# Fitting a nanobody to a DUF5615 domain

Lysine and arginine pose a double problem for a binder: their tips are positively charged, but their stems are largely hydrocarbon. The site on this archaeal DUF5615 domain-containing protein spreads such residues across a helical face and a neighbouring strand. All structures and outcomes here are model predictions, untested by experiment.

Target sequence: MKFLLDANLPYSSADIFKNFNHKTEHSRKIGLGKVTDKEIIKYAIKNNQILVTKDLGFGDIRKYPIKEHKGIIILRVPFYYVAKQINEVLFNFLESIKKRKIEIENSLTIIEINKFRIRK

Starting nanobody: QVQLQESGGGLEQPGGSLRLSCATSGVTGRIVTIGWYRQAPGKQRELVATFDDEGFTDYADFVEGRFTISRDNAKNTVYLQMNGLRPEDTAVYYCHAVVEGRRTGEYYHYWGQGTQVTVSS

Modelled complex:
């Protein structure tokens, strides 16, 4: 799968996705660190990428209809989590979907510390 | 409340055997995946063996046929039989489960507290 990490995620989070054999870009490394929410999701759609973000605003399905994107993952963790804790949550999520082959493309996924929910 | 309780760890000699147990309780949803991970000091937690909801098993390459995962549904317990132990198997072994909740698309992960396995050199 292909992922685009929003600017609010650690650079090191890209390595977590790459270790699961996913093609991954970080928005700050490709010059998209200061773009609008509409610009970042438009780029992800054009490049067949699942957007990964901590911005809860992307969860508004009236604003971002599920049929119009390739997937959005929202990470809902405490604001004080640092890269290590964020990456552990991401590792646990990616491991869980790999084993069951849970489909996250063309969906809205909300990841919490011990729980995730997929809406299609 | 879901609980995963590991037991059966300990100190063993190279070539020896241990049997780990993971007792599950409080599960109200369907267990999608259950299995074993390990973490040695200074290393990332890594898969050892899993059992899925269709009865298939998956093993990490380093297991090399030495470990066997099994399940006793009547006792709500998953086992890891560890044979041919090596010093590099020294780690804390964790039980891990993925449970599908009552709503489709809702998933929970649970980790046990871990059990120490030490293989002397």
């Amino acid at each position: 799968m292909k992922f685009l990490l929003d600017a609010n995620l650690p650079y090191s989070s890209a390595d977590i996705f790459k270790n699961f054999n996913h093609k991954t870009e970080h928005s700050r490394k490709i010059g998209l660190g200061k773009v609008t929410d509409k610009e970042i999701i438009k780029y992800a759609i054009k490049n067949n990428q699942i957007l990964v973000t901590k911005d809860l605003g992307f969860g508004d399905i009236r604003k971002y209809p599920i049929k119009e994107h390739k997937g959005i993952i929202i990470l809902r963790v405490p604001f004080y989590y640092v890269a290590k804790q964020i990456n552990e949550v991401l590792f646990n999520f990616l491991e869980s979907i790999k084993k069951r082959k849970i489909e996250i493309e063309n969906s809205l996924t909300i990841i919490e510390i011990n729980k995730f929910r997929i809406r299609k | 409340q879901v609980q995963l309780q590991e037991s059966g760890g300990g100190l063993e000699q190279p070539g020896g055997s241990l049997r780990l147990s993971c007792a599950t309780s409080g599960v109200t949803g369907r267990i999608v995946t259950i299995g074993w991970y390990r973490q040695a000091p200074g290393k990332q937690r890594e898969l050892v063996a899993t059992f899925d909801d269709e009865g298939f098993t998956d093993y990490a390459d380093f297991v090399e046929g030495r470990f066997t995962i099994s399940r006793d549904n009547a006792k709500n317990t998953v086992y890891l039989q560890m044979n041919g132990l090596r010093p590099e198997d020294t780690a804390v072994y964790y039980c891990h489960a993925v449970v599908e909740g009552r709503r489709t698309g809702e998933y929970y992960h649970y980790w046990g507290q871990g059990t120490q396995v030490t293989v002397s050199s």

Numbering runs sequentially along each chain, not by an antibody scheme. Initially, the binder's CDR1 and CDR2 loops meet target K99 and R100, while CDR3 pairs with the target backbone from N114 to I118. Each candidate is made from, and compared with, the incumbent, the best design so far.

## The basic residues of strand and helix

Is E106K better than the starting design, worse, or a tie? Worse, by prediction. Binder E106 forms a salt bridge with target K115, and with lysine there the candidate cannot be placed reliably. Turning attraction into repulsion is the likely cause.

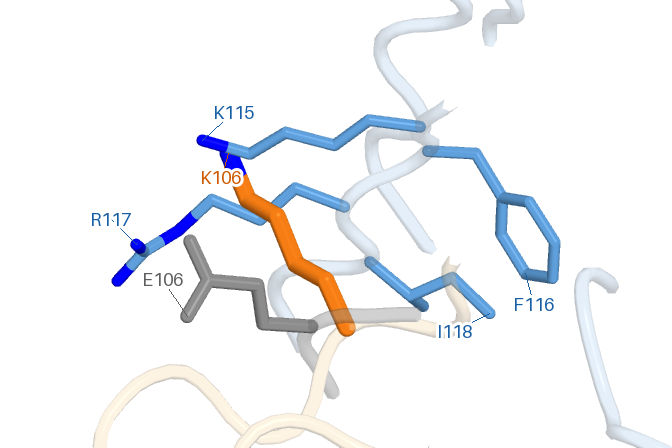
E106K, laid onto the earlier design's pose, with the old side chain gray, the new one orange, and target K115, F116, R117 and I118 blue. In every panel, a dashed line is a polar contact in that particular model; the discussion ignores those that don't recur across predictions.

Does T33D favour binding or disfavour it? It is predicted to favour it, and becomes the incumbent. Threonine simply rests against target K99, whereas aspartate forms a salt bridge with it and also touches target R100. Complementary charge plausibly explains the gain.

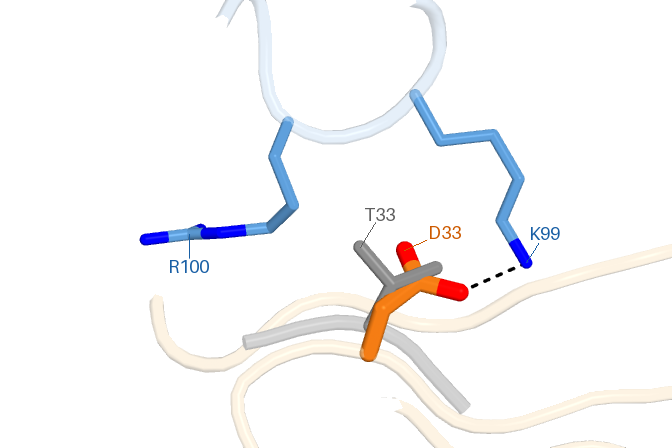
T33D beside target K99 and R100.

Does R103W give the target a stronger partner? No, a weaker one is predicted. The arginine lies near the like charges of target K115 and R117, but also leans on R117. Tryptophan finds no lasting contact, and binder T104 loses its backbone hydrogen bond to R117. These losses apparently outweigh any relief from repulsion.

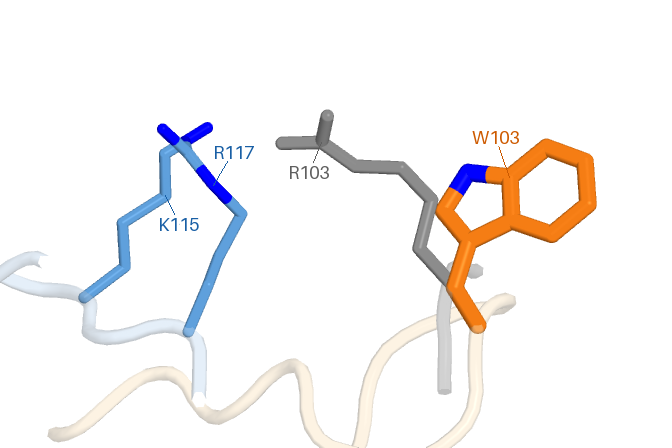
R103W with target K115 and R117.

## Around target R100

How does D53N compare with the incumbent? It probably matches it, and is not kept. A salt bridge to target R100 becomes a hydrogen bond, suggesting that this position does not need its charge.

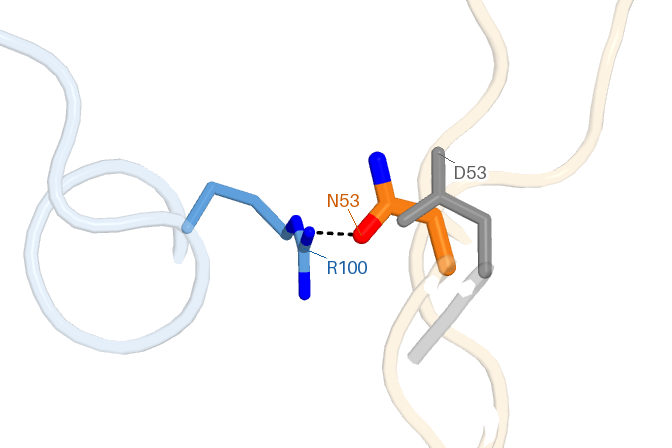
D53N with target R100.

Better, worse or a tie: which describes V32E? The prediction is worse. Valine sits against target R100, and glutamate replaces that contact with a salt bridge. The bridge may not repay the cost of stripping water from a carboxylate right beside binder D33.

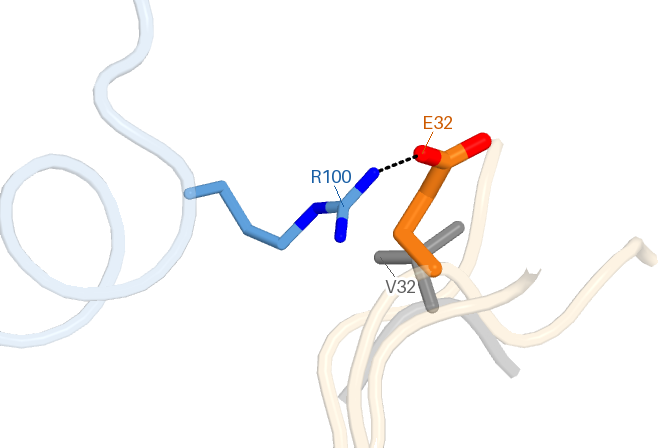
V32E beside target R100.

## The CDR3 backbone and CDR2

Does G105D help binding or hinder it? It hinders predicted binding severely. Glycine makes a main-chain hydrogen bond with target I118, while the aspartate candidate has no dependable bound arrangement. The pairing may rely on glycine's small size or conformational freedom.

__WHAT IS EXPECTED__.
This calls for an exact copy of all the entries above, with the pictures omitted.

__ANSWER BOX__.
# Fitting a nanobody to a DUF5615 domain

Lysine and arginine pose a double problem for a binder: their tips are positively charged, but their stems are largely hydrocarbon. The site on this archaeal DUF5615 domain-containing protein spreads such residues across a helical face and a neighbouring strand. All structures and outcomes here are model predictions, untested by experiment.

Target sequence: MKFLLDANLPYSSADIFKNFNHKTEHSRKIGLGKVTDKEIIKYAIKNNQILVTKDLGFGDIRKYPIKEHKGIIILRVPFYYVAKQINEVLFNFLESIKKRKIEIENSLTIIEINKFRIRK

Starting nanobody: QVQLQESGGGLEQPGGSLRLSCATSGVTGRIVTIGWYRQAPGKQRELVATFDDEGFTDYADFVEGRFTISRDNAKNTVYLQMNGLRPEDTAVYYCHAVVEGRRTGEYYHYWGQGTQVTVSS

Modelled complex:
């Protein structure tokens, strides 16, 4: 799968996705660190990428209809989590979907510390 | 409340055997995946063996046929039989489960507290 990490995620989070054999870009490394929410999701759609973000605003399905994107993952963790804790949550999520082959493309996924929910 | 309780760890000699147990309780949803991970000091937690909801098993390459995962549904317990132990198997072994909740698309992960396995050199 292909992922685009929003600017609010650690650079090191890209390595977590790459270790699961996913093609991954970080928005700050490709010059998209200061773009609008509409610009970042438009780029992800054009490049067949699942957007990964901590911005809860992307969860508004009236604003971002599920049929119009390739997937959005929202990470809902405490604001004080640092890269290590964020990456552990991401590792646990990616491991869980790999084993069951849970489909996250063309969906809205909300990841919490011990729980995730997929809406299609 | 879901609980995963590991037991059966300990100190063993190279070539020896241990049997780990993971007792599950409080599960109200369907267990999608259950299995074993390990973490040695200074290393990332890594898969050892899993059992899925269709009865298939998956093993990490380093297991090399030495470990066997099994399940006793009547006792709500998953086992890891560890044979041919090596010093590099020294780690804390964790039980891990993925449970599908009552709503489709809702998933929970649970980790046990871990059990120490030490293989002397």
């Amino acid at each position: 799968m292909k992922f685009l990490l929003d600017a609010n995620l650690p650079y090191s989070s890209a390595d977590i996705f790459k270790n699961f054999n996913h093609k991954t870009e970080h928005s700050r490394k490709i010059g998209l660190g200061k773009v609008t929410d509409k610009e970042i999701i438009k780029y992800a759609i054009k490049n067949n990428q699942i957007l990964v973000t901590k911005d809860l605003g992307f969860g508004d399905i009236r604003k971002y209809p599920i049929k119009e994107h390739k997937g959005i993952i929202i990470l809902r963790v405490p604001f004080y989590y640092v890269a290590k804790q964020i990456n552990e949550v991401l590792f646990n999520f990616l491991e869980s979907i790999k084993k069951r082959k849970i489909e996250i493309e063309n969906s809205l996924t909300i990841i919490e510390i011990n729980k995730f929910r997929i809406r299609k | 409340q879901v609980q995963l309780q590991e037991s059966g760890g300990g100190l063993e000699q190279p070539g020896g055997s241990l049997r780990l147990s993971c007792a599950t309780s409080g599960v109200t949803g369907r267990i999608v995946t259950i299995g074993w991970y390990r973490q040695a000091p200074g290393k990332q937690r890594e898969l050892v063996a899993t059992f899925d909801d269709e009865g298939f098993t998956d093993y990490a390459d380093f297991v090399e046929g030495r470990f066997t995962i099994s399940r006793d549904n009547a006792k709500n317990t998953v086992y890891l039989q560890m044979n041919g132990l090596r010093p590099e198997d020294t780690a804390v072994y964790y039980c891990h489960a993925v449970v599908e909740g009552r709503r489709t698309g809702e998933y929970y992960h649970y980790w046990g507290q871990g059990t120490q396995v030490t293989v002397s050199s």

Numbering runs sequentially along each chain, not by an antibody scheme. Initially, the binder's CDR1 and CDR2 loops meet target K99 and R100, while CDR3 pairs with the target backbone from N114 to I118. Each candidate is made from, and compared with, the incumbent, the best design so far.

## The basic residues of strand and helix

Is E106K better than the starting design, worse, or a tie? Worse, by prediction. Binder E106 forms a salt bridge with target K115, and with lysine there the candidate cannot be placed reliably. Turning attraction into repulsion is the likely cause.

E106K, laid onto the earlier design's pose, with the old side chain gray, the new one orange, and target K115, F116, R117 and I118 blue. In every panel, a dashed line is a polar contact in that particular model; the discussion ignores those that don't recur across predictions.

Does T33D favour binding or disfavour it? It is predicted to favour it, and becomes the incumbent. Threonine simply rests against target K99, whereas aspartate forms a salt bridge with it and also touches target R100. Complementary charge plausibly explains the gain.

T33D beside target K99 and R100.

Does R103W give the target a stronger partner? No, a weaker one is predicted. The arginine lies near the like charges of target K115 and R117, but also leans on R117. Tryptophan finds no lasting contact, and binder T104 loses its backbone hydrogen bond to R117. These losses apparently outweigh any relief from repulsion.

R103W with target K115 and R117.

## Around target R100

How does D53N compare with the incumbent? It probably matches it, and is not kept. A salt bridge to target R100 becomes a hydrogen bond, suggesting that this position does not need its charge.

D53N with target R100.

Better, worse or a tie: which describes V32E? The prediction is worse. Valine sits against target R100, and glutamate replaces that contact with a salt bridge. The bridge may not repay the cost of stripping water from a carboxylate right beside binder D33.

V32E beside target R100.

## The CDR3 backbone and CDR2

Does G105D help binding or hinder it? It hinders predicted binding severely. Glycine makes a main-chain hydrogen bond with target I118, while the aspartate candidate has no dependable bound arrangement. The pairing may rely on glycine's small size or conformational freedom.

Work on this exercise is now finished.